La enfermería del trabajo juega un papel clave en la promoción de entornos laborales seguros y saludables. Como disciplina en constante evolución, su relevancia dentro de la salud ocupacional crece a medida que las organizaciones y empleadores refuerzan sus estrategias de prevención de enfermedades y riesgos laborales.
En el editorial publicado en Medicina y Seguridad del Trabajo, la autora Esperanza María Alonso Jiménez destaca la interconexión entre la salud laboral, la salud pública y la enfermería del trabajo. Mientras la salud laboral se enfoca en el bienestar físico, mental y social de los trabajadores, la enfermería del trabajo aporta un enfoque integral para la prevención y el manejo de riesgos en el entorno laboral.
Las competencias de los enfermeros del trabajo están evolucionando hacia áreas clave como la gestión de riesgos laborales, la salud mental en el trabajo, la ergonomía y salud postural, la promoción de la salud y prevención de enfermedades, y la gestión de casos y rehabilitación.

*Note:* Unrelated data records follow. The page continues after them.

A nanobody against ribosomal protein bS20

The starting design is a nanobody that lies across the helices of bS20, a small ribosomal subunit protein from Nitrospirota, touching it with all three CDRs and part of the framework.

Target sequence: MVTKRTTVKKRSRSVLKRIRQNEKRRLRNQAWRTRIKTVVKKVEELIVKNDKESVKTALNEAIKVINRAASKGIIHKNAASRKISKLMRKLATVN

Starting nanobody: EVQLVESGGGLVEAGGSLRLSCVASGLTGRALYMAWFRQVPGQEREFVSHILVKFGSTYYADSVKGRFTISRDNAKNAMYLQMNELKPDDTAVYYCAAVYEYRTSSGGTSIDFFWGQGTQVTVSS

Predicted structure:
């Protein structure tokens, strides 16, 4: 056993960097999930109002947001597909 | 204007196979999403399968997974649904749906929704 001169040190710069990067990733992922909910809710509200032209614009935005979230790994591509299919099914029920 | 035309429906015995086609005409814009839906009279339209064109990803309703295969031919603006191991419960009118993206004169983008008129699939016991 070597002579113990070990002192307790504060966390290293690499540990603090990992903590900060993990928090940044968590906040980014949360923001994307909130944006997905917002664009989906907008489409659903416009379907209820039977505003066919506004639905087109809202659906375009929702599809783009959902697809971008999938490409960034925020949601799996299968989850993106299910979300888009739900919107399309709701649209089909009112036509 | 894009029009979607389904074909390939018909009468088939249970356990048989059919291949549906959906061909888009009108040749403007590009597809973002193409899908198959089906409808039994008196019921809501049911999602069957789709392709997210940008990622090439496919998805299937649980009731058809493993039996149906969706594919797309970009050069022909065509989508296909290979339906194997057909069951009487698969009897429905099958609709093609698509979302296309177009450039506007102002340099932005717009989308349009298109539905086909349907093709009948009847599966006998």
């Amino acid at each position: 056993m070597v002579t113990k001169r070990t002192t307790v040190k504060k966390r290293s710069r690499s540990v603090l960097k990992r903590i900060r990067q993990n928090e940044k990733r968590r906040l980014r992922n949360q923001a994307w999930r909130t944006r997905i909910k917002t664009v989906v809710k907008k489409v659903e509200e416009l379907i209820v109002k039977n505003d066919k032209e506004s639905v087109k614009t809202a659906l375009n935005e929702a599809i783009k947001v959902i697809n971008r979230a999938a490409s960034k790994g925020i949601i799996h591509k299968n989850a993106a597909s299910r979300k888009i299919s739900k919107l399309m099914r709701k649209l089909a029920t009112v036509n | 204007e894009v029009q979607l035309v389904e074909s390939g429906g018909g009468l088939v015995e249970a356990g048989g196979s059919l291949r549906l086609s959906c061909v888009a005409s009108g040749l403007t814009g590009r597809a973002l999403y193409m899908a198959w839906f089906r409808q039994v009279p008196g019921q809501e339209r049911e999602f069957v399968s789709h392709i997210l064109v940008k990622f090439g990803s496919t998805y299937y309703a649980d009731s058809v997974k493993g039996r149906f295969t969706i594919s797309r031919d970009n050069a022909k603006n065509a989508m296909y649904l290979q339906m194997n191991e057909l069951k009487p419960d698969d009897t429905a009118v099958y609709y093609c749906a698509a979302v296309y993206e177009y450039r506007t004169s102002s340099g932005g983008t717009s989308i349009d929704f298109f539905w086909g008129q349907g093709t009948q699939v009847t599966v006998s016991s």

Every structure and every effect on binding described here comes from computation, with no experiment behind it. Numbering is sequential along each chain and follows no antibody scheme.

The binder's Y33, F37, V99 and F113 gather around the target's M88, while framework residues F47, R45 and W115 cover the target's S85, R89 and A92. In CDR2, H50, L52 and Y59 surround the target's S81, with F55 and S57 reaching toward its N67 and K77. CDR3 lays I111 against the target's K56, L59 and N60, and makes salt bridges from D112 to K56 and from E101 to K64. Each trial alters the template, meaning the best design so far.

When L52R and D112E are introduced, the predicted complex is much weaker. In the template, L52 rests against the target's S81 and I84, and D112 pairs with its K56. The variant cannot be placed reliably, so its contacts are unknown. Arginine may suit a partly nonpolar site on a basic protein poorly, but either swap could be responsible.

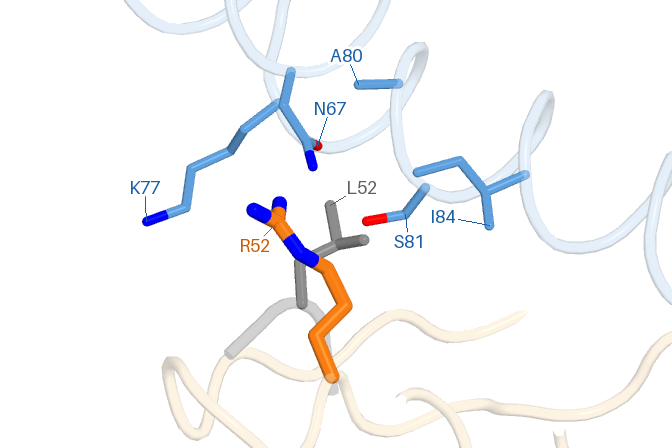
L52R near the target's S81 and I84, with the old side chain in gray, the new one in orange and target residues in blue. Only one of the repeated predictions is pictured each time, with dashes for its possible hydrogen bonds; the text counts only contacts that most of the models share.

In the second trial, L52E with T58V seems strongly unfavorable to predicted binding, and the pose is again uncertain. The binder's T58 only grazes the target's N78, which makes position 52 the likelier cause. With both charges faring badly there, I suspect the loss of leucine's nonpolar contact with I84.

Su labor es esencial para identificar riesgos ocupacionales, apoyar la salud mental de los trabajadores, mejorar la ergonomía en los espacios de trabajo y coordinar la recuperación de empleados afectados por enfermedades o accidentes laborales.
Para fortalecer su impacto, la autora enfatiza la importancia de la formación continua, el desarrollo de habilidades de liderazgo y la creación de redes de colaboración. La actualización en normativas y avances en salud ocupacional permitirá a estos profesionales ejercer un rol más influyente en la seguridad y bienestar de los trabajadores.
El empoderamiento de la enfermería del trabajo no solo beneficia a los profesionales del sector, sino que también impulsa la construcción de entornos laborales más saludables y sostenibles.